BEGIN Entries shown

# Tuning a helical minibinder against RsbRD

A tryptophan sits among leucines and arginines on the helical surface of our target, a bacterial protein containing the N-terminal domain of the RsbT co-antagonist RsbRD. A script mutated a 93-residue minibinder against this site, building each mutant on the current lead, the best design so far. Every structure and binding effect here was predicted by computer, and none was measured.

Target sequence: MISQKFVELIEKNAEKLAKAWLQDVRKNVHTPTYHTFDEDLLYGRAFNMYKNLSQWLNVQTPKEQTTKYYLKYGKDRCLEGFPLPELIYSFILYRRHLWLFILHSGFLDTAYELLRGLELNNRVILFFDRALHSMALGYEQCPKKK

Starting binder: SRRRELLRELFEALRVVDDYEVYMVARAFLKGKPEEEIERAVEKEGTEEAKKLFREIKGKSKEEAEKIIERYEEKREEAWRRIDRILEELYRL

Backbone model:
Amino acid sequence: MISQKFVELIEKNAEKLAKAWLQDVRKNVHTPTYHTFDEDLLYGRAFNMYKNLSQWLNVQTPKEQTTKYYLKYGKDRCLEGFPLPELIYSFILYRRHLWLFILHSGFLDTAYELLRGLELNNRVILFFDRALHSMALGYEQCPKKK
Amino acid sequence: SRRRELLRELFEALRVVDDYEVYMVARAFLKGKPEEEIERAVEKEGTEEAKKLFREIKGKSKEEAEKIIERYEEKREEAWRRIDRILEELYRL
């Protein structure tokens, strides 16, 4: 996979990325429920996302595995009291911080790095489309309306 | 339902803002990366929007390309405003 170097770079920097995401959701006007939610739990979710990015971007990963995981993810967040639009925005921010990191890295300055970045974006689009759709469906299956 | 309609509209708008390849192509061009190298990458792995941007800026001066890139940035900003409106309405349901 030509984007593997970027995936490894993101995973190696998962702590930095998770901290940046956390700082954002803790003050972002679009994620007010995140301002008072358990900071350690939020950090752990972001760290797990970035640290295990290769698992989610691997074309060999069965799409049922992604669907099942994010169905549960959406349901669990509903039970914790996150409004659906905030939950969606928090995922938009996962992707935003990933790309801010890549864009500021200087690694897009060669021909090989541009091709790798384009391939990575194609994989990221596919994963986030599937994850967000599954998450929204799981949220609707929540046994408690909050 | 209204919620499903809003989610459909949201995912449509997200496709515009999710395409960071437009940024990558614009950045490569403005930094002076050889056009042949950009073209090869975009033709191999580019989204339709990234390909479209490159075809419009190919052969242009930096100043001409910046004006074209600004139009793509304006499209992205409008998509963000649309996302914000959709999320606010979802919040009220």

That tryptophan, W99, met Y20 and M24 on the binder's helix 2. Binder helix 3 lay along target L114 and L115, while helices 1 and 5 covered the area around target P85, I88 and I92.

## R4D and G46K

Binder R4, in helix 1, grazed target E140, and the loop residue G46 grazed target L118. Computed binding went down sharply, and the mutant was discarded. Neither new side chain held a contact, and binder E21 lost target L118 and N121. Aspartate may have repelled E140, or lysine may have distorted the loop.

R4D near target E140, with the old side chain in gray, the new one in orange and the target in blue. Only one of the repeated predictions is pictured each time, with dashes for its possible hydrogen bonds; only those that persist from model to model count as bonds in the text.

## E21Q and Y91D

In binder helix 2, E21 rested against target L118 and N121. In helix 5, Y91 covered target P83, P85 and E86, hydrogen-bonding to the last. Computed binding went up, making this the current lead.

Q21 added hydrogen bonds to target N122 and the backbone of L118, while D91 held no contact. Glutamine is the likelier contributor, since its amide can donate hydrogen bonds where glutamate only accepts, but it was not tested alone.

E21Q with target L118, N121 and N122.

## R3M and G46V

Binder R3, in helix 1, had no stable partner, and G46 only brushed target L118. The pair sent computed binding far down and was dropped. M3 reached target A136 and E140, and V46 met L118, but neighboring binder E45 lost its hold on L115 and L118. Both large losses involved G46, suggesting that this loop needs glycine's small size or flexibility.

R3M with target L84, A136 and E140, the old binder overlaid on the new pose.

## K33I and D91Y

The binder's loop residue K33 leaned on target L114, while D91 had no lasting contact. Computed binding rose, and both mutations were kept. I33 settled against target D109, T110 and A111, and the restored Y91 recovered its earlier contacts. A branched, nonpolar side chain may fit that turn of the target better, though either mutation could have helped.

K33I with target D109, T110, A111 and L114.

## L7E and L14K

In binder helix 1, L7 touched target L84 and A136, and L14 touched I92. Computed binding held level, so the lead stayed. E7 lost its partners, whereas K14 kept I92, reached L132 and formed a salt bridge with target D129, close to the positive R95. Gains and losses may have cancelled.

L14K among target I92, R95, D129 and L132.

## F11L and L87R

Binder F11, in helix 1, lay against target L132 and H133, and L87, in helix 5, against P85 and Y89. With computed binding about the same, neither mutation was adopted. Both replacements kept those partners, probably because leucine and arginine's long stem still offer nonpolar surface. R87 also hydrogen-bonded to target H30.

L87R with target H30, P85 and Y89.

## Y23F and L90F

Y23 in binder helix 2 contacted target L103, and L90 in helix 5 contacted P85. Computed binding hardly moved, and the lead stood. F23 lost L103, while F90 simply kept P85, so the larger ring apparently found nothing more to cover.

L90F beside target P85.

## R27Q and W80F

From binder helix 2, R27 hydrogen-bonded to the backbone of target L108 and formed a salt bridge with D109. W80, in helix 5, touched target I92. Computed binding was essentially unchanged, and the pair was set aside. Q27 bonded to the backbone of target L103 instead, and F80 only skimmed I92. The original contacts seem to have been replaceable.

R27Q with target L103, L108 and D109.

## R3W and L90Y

END Entries shown
BEGIN Entries shown

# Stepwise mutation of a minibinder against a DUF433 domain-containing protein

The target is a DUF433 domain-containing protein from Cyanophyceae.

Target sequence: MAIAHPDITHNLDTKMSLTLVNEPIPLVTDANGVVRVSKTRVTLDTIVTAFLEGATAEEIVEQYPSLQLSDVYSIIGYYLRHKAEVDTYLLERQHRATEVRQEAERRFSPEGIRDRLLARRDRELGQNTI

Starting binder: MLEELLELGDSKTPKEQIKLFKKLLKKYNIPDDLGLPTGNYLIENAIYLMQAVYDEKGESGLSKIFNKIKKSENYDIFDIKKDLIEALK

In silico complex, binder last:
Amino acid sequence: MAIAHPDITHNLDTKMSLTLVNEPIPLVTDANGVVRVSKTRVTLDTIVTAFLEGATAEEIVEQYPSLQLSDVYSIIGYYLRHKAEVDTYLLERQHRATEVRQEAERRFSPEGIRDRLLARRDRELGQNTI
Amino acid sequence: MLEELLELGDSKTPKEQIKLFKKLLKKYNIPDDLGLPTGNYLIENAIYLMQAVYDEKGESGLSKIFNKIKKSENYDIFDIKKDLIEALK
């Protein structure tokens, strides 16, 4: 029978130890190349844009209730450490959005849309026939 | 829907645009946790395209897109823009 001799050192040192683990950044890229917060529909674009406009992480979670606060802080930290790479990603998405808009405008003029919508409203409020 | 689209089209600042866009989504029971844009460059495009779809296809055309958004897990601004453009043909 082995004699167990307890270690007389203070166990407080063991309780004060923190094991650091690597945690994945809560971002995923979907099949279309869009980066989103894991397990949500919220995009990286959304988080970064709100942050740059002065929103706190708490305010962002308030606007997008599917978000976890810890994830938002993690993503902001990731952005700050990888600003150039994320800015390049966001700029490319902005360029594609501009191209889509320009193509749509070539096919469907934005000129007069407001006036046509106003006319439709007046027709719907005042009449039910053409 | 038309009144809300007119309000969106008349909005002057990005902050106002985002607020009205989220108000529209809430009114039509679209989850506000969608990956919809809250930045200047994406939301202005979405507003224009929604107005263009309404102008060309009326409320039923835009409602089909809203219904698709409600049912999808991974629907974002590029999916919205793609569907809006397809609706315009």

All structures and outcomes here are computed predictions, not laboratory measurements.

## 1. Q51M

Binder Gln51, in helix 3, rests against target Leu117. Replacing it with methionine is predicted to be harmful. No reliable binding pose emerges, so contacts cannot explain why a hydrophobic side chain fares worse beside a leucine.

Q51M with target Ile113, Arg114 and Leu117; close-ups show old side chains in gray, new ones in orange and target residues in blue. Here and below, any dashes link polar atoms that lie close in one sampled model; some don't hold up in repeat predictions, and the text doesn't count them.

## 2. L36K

END Entries shown
BEGIN Entries shown

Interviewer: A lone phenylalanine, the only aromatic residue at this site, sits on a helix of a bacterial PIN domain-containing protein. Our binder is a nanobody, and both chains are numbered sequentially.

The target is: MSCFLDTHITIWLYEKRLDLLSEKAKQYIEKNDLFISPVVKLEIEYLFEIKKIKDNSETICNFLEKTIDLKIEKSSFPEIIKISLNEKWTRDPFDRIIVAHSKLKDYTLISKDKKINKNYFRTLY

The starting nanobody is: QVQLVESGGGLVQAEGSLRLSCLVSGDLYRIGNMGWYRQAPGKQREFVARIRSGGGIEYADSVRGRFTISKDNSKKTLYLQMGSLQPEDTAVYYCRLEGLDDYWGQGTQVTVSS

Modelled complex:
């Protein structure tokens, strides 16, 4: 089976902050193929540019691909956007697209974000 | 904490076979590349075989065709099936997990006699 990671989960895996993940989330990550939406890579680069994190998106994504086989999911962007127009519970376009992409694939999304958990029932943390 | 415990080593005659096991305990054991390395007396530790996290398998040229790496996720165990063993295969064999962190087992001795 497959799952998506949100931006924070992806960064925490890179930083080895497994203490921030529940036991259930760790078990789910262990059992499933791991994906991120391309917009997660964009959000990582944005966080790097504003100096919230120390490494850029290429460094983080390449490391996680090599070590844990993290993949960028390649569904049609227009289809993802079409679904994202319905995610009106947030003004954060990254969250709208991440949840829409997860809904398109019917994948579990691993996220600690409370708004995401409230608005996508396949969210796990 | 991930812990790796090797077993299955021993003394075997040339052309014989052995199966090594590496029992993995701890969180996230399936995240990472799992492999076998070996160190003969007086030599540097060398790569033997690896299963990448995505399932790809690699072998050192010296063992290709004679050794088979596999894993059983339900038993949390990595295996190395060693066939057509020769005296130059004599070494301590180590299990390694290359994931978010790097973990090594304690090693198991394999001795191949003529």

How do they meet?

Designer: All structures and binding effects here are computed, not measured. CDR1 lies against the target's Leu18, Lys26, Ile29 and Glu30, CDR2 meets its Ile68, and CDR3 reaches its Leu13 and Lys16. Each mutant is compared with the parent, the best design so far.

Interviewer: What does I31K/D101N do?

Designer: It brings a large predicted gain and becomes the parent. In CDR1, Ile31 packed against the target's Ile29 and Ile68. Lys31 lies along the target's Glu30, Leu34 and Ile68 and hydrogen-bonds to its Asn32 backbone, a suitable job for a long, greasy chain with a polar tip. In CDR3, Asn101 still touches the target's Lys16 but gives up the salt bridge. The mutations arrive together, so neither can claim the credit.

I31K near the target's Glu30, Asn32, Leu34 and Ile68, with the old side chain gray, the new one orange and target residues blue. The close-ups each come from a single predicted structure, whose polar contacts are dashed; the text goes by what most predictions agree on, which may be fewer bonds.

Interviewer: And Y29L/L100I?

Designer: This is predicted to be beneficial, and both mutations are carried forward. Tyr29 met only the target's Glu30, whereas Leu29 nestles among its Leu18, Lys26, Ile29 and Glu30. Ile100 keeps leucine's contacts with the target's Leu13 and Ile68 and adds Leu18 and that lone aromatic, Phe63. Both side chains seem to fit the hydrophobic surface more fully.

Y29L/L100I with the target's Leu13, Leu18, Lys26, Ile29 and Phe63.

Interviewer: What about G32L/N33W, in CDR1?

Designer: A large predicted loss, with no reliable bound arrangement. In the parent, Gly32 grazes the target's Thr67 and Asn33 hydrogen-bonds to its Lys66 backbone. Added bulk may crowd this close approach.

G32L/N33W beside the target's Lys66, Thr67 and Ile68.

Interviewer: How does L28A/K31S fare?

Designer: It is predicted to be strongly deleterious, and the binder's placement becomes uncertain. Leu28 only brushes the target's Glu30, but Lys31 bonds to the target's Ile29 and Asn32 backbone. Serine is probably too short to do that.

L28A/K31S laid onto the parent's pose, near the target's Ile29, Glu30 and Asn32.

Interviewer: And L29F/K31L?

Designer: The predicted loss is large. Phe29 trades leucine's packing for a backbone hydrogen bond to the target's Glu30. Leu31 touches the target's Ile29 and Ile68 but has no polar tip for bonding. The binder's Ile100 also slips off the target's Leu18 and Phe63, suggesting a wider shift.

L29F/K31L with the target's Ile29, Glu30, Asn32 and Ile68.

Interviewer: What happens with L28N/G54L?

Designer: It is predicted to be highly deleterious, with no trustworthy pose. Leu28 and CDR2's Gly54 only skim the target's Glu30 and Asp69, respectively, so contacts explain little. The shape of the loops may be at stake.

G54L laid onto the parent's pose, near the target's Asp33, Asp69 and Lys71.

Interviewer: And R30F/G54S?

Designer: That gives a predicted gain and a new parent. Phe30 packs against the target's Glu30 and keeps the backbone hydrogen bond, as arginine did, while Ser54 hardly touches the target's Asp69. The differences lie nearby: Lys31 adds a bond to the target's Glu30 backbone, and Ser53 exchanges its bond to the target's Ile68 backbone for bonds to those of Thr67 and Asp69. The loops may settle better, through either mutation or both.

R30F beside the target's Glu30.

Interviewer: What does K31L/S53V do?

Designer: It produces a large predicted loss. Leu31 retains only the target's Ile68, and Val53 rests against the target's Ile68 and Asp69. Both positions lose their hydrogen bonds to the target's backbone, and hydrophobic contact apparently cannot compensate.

END Entries shown

Problem requirements: Wherever the word "onto" appears in the entries above, copy that line.

Output of the exercise:
L28A/K31S laid onto the parent's pose, near the target's Ile29, Glu30 and Asn32.
G54L laid onto the parent's pose, near the target's Asp33, Asp69 and Lys71.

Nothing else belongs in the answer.